THE PROBLEM:
Down to the last line, restate the records below word for word, dropping every image.

MATERIAL SHOWN:

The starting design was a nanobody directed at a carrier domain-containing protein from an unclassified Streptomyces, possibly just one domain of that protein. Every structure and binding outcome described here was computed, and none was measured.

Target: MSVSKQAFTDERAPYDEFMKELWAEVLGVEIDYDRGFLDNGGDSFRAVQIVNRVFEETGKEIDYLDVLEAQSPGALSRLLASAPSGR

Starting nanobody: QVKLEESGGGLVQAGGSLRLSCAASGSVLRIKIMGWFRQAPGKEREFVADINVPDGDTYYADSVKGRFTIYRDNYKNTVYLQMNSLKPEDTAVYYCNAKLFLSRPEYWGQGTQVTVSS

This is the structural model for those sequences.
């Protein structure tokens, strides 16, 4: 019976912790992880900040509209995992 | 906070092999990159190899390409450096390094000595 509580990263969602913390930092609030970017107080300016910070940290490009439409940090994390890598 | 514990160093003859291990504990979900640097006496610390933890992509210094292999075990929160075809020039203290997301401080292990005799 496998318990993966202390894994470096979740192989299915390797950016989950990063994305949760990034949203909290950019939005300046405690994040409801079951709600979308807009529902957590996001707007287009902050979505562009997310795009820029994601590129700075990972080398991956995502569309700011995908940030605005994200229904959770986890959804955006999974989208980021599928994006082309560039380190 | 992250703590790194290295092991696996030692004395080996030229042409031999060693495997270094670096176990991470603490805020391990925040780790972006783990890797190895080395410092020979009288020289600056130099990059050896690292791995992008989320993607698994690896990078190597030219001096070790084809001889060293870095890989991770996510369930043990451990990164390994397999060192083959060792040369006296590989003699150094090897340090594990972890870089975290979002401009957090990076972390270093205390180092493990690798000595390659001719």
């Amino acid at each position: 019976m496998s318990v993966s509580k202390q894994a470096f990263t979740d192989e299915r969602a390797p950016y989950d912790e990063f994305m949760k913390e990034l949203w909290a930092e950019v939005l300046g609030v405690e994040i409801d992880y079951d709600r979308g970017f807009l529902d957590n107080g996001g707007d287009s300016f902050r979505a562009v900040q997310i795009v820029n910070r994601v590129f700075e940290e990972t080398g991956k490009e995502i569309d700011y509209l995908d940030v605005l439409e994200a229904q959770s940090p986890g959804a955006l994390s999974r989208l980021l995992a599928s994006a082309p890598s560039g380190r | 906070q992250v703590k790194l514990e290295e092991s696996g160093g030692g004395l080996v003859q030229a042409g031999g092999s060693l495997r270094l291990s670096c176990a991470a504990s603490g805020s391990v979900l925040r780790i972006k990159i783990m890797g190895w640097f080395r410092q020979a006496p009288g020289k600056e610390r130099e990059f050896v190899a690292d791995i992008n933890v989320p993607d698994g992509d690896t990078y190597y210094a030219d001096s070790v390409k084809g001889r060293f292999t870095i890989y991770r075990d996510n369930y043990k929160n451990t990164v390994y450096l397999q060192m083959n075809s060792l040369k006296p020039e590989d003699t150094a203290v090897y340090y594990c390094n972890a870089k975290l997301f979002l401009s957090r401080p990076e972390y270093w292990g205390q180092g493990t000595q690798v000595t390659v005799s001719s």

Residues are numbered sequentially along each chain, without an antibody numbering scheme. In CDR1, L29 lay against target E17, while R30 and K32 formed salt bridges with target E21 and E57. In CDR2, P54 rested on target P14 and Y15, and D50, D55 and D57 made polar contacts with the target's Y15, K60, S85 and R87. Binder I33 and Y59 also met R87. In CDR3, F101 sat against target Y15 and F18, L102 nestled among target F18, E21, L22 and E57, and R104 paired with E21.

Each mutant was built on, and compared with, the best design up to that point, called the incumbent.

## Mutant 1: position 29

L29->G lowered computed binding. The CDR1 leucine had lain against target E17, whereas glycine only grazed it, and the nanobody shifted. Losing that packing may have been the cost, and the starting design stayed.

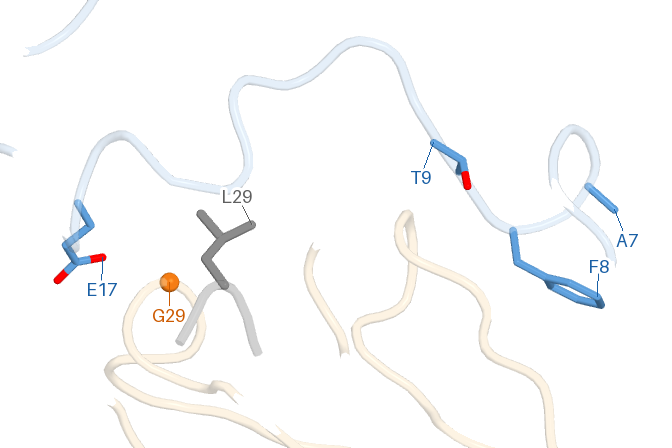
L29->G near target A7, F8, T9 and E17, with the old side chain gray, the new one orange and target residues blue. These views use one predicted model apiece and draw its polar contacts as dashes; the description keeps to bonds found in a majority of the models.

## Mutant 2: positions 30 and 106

TASK RESPONSE:
The starting design was a nanobody directed at a carrier domain-containing protein from an unclassified Streptomyces, possibly just one domain of that protein. Every structure and binding outcome described here was computed, and none was measured.

Target: MSVSKQAFTDERAPYDEFMKELWAEVLGVEIDYDRGFLDNGGDSFRAVQIVNRVFEETGKEIDYLDVLEAQSPGALSRLLASAPSGR

Starting nanobody: QVKLEESGGGLVQAGGSLRLSCAASGSVLRIKIMGWFRQAPGKEREFVADINVPDGDTYYADSVKGRFTIYRDNYKNTVYLQMNSLKPEDTAVYYCNAKLFLSRPEYWGQGTQVTVSS

This is the structural model for those sequences.
């Protein structure tokens, strides 16, 4: 019976912790992880900040509209995992 | 906070092999990159190899390409450096390094000595 509580990263969602913390930092609030970017107080300016910070940290490009439409940090994390890598 | 514990160093003859291990504990979900640097006496610390933890992509210094292999075990929160075809020039203290997301401080292990005799 496998318990993966202390894994470096979740192989299915390797950016989950990063994305949760990034949203909290950019939005300046405690994040409801079951709600979308807009529902957590996001707007287009902050979505562009997310795009820029994601590129700075990972080398991956995502569309700011995908940030605005994200229904959770986890959804955006999974989208980021599928994006082309560039380190 | 992250703590790194290295092991696996030692004395080996030229042409031999060693495997270094670096176990991470603490805020391990925040780790972006783990890797190895080395410092020979009288020289600056130099990059050896690292791995992008989320993607698994690896990078190597030219001096070790084809001889060293870095890989991770996510369930043990451990990164390994397999060192083959060792040369006296590989003699150094090897340090594990972890870089975290979002401009957090990076972390270093205390180092493990690798000595390659001719």
């Amino acid at each position: 019976m496998s318990v993966s509580k202390q894994a470096f990263t979740d192989e299915r969602a390797p950016y989950d912790e990063f994305m949760k913390e990034l949203w909290a930092e950019v939005l300046g609030v405690e994040i409801d992880y079951d709600r979308g970017f807009l529902d957590n107080g996001g707007d287009s300016f902050r979505a562009v900040q997310i795009v820029n910070r994601v590129f700075e940290e990972t080398g991956k490009e995502i569309d700011y509209l995908d940030v605005l439409e994200a229904q959770s940090p986890g959804a955006l994390s999974r989208l980021l995992a599928s994006a082309p890598s560039g380190r | 906070q992250v703590k790194l514990e290295e092991s696996g160093g030692g004395l080996v003859q030229a042409g031999g092999s060693l495997r270094l291990s670096c176990a991470a504990s603490g805020s391990v979900l925040r780790i972006k990159i783990m890797g190895w640097f080395r410092q020979a006496p009288g020289k600056e610390r130099e990059f050896v190899a690292d791995i992008n933890v989320p993607d698994g992509d690896t990078y190597y210094a030219d001096s070790v390409k084809g001889r060293f292999t870095i890989y991770r075990d996510n369930y043990k929160n451990t990164v390994y450096l397999q060192m083959n075809s060792l040369k006296p020039e590989d003699t150094a203290v090897y340090y594990c390094n972890a870089k975290l997301f979002l401009s957090r401080p990076e972390y270093w292990g205390q180092g493990t000595q690798v000595t390659v005799s001719s």

Residues are numbered sequentially along each chain, without an antibody numbering scheme. In CDR1, L29 lay against target E17, while R30 and K32 formed salt bridges with target E21 and E57. In CDR2, P54 rested on target P14 and Y15, and D50, D55 and D57 made polar contacts with the target's Y15, K60, S85 and R87. Binder I33 and Y59 also met R87. In CDR3, F101 sat against target Y15 and F18, L102 nestled among target F18, E21, L22 and E57, and R104 paired with E21.

Each mutant was built on, and compared with, the best design up to that point, called the incumbent.

## Mutant 1: position 29

L29->G lowered computed binding. The CDR1 leucine had lain against target E17, whereas glycine only grazed it, and the nanobody shifted. Losing that packing may have been the cost, and the starting design stayed.

L29->G near target A7, F8, T9 and E17, with the old side chain gray, the new one orange and target residues blue. These views use one predicted model apiece and draw its polar contacts as dashes; the description keeps to bonds found in a majority of the models.

## Mutant 2: positions 30 and 106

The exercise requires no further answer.